Second, and most importantly, define your happiness and success broadly, which I call the entropy theory of happiness. If you say, “I will only be happy if I get to innovate in sub-sub-field X and prove this one pet theory of mine and become a professor at university Y and spin out a big company”, then you are unlikely to be happy. There are very few paths to that particular point, and many factors outside your control. Instead, if you define your happiness and success broadly, there are many paths leading there: “I want to do research that improves peoples’ lives, and I’m happy to do it in industry or academia, because there are great things about both places.” Entropy scales with the number of microstates and always increases into the future. So, define your goals to encompass many microstates, and you will be satisfied when you reach that future, high-entropy state. Because our dopaminergic reward system evolved to lead to unhappiness when we don’t get what we expected, you simply must define your expectations broadly. This leads to success and happiness. 

What inspired you to be in the profession you are today? 

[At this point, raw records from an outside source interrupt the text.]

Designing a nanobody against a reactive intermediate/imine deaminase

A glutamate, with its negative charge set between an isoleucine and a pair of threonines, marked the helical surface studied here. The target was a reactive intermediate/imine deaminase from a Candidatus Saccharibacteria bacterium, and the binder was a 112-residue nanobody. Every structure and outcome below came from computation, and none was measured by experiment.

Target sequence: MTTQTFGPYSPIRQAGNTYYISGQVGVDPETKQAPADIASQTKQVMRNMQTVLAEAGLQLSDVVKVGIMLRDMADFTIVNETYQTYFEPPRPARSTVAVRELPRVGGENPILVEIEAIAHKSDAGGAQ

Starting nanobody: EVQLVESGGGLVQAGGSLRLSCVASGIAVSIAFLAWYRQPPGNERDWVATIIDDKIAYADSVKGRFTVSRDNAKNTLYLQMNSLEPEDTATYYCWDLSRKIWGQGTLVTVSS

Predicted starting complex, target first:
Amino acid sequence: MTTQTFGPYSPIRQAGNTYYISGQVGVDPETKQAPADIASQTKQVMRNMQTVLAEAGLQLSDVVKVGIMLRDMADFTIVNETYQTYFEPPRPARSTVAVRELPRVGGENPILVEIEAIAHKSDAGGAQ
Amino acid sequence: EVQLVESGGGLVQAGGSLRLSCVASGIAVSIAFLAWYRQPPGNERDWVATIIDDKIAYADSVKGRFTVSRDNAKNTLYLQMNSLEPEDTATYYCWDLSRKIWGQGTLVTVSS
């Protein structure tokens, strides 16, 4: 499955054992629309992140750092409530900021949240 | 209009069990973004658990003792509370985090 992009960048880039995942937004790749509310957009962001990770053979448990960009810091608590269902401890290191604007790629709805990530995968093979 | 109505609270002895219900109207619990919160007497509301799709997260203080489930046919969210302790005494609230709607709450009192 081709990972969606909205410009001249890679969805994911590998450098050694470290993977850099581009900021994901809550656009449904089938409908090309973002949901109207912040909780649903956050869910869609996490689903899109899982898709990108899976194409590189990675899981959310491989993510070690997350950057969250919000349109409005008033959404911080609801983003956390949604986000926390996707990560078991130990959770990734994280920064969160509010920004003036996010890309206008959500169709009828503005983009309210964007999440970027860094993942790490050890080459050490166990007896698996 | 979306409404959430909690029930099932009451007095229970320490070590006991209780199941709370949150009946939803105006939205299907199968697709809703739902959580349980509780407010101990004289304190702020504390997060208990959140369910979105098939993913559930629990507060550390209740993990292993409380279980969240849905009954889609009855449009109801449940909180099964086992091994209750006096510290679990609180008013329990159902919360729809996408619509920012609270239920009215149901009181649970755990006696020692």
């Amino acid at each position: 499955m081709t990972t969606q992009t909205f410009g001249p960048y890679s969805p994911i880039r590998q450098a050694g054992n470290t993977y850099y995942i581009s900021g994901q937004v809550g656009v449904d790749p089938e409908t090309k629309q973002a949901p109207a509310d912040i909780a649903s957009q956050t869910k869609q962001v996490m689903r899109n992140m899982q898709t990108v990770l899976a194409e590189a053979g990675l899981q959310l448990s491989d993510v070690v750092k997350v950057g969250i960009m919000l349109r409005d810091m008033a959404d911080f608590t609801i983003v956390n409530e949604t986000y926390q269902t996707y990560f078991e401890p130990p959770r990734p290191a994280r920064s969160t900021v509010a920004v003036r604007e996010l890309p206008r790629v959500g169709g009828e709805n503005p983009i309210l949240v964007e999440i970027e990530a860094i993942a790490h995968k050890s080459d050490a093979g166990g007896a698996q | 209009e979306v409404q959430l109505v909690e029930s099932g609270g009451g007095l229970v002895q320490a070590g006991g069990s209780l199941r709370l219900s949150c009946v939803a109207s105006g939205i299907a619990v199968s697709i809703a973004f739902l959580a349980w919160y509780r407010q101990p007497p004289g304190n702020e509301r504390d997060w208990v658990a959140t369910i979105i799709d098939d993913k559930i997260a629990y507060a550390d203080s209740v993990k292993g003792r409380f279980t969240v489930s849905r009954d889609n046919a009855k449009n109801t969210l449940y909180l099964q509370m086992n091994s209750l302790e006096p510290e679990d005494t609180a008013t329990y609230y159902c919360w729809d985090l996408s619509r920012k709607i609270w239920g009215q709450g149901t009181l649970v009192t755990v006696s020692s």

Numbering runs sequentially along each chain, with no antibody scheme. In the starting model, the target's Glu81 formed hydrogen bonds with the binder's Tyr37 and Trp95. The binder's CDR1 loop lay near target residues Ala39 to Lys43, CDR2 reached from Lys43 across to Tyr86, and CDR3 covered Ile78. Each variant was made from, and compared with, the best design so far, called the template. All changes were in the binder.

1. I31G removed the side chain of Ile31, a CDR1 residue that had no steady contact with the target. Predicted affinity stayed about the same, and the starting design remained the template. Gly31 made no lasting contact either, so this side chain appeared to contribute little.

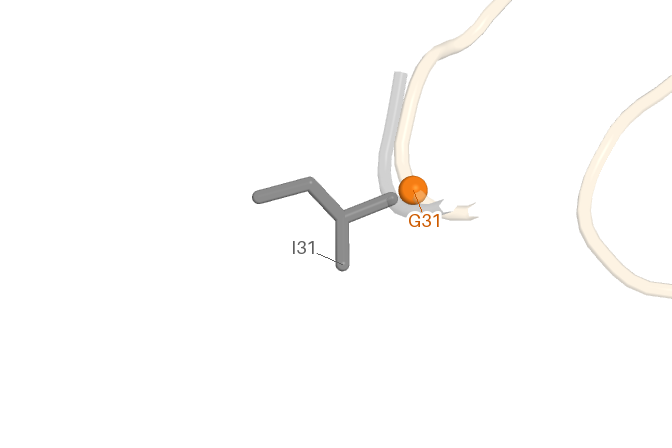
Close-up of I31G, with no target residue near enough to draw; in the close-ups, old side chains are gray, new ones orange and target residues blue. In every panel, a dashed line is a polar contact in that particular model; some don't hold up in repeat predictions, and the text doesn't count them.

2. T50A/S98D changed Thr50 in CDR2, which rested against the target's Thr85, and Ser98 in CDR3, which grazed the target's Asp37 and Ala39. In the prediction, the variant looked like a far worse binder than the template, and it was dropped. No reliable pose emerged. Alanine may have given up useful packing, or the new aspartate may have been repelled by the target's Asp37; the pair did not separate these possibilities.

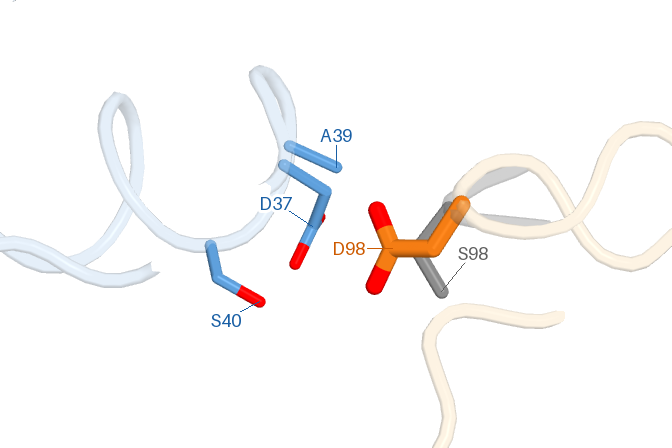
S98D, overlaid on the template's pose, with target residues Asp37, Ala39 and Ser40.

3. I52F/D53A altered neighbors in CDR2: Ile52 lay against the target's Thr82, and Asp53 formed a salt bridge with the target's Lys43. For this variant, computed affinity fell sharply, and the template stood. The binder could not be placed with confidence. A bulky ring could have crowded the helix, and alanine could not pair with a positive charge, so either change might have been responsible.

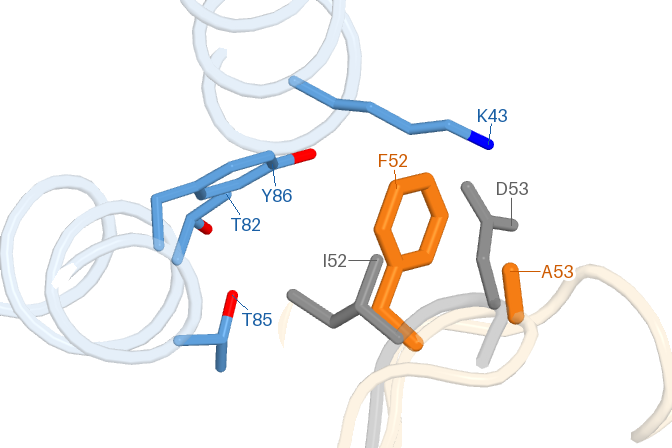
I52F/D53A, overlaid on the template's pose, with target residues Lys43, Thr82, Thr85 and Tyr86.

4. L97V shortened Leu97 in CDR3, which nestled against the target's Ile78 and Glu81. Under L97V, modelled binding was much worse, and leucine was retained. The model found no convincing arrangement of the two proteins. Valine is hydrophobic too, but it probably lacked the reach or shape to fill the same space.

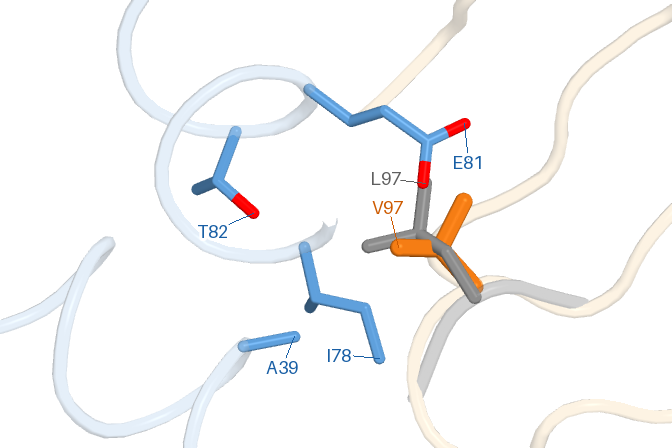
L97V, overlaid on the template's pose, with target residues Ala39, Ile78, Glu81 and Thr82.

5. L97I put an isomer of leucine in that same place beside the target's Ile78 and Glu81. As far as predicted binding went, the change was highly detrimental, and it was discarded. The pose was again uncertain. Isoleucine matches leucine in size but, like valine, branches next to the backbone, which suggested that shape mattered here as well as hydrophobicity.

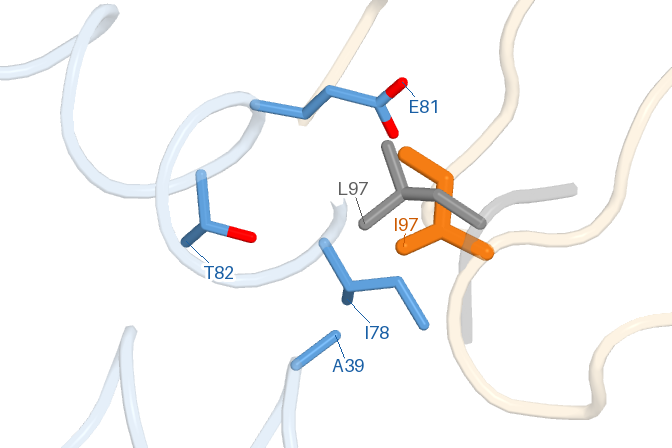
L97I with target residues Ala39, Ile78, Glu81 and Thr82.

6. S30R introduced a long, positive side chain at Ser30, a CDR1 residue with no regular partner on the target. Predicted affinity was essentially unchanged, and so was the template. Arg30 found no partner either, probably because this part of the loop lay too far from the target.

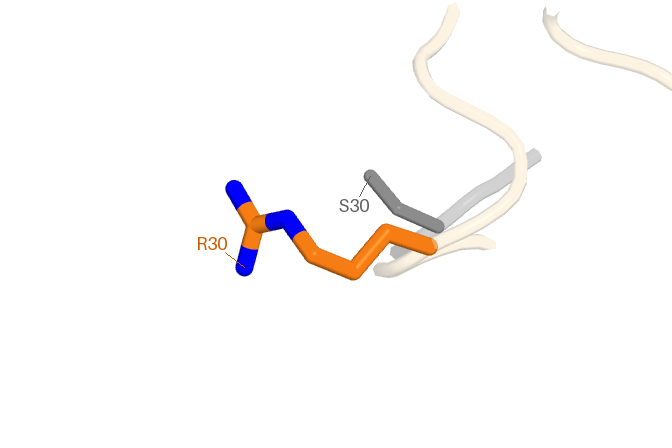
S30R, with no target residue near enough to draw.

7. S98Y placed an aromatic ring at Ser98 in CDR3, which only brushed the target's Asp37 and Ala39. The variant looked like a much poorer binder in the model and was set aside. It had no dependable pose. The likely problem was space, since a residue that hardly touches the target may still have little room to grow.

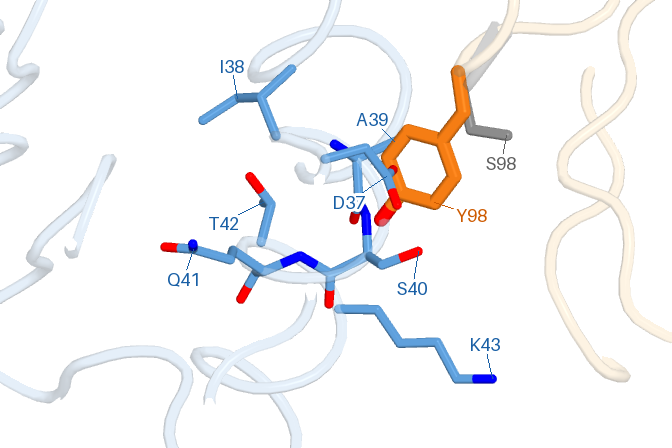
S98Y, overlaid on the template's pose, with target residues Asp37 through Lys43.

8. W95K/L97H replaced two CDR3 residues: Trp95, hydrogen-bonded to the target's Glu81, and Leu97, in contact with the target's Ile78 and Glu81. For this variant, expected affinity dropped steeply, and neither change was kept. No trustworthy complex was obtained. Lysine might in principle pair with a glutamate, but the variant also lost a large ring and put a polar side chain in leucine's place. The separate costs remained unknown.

A desire to help cure the terrible diseases I take care of in the hospital. 
 

What impact does your research or project have on society?  

DNA-LNPs could create better therapies for many diseases. 
 

What’s the most exciting moment you've experienced over the course of your research or project? 

For 20 years, it was known that if you put DNA into LNPs, 100% of the mice receiving them would die immediately. The first time we put a STING inhibitor into DNA-LNPs, 0% of mice died, and we knew we had just seen a bit of the future.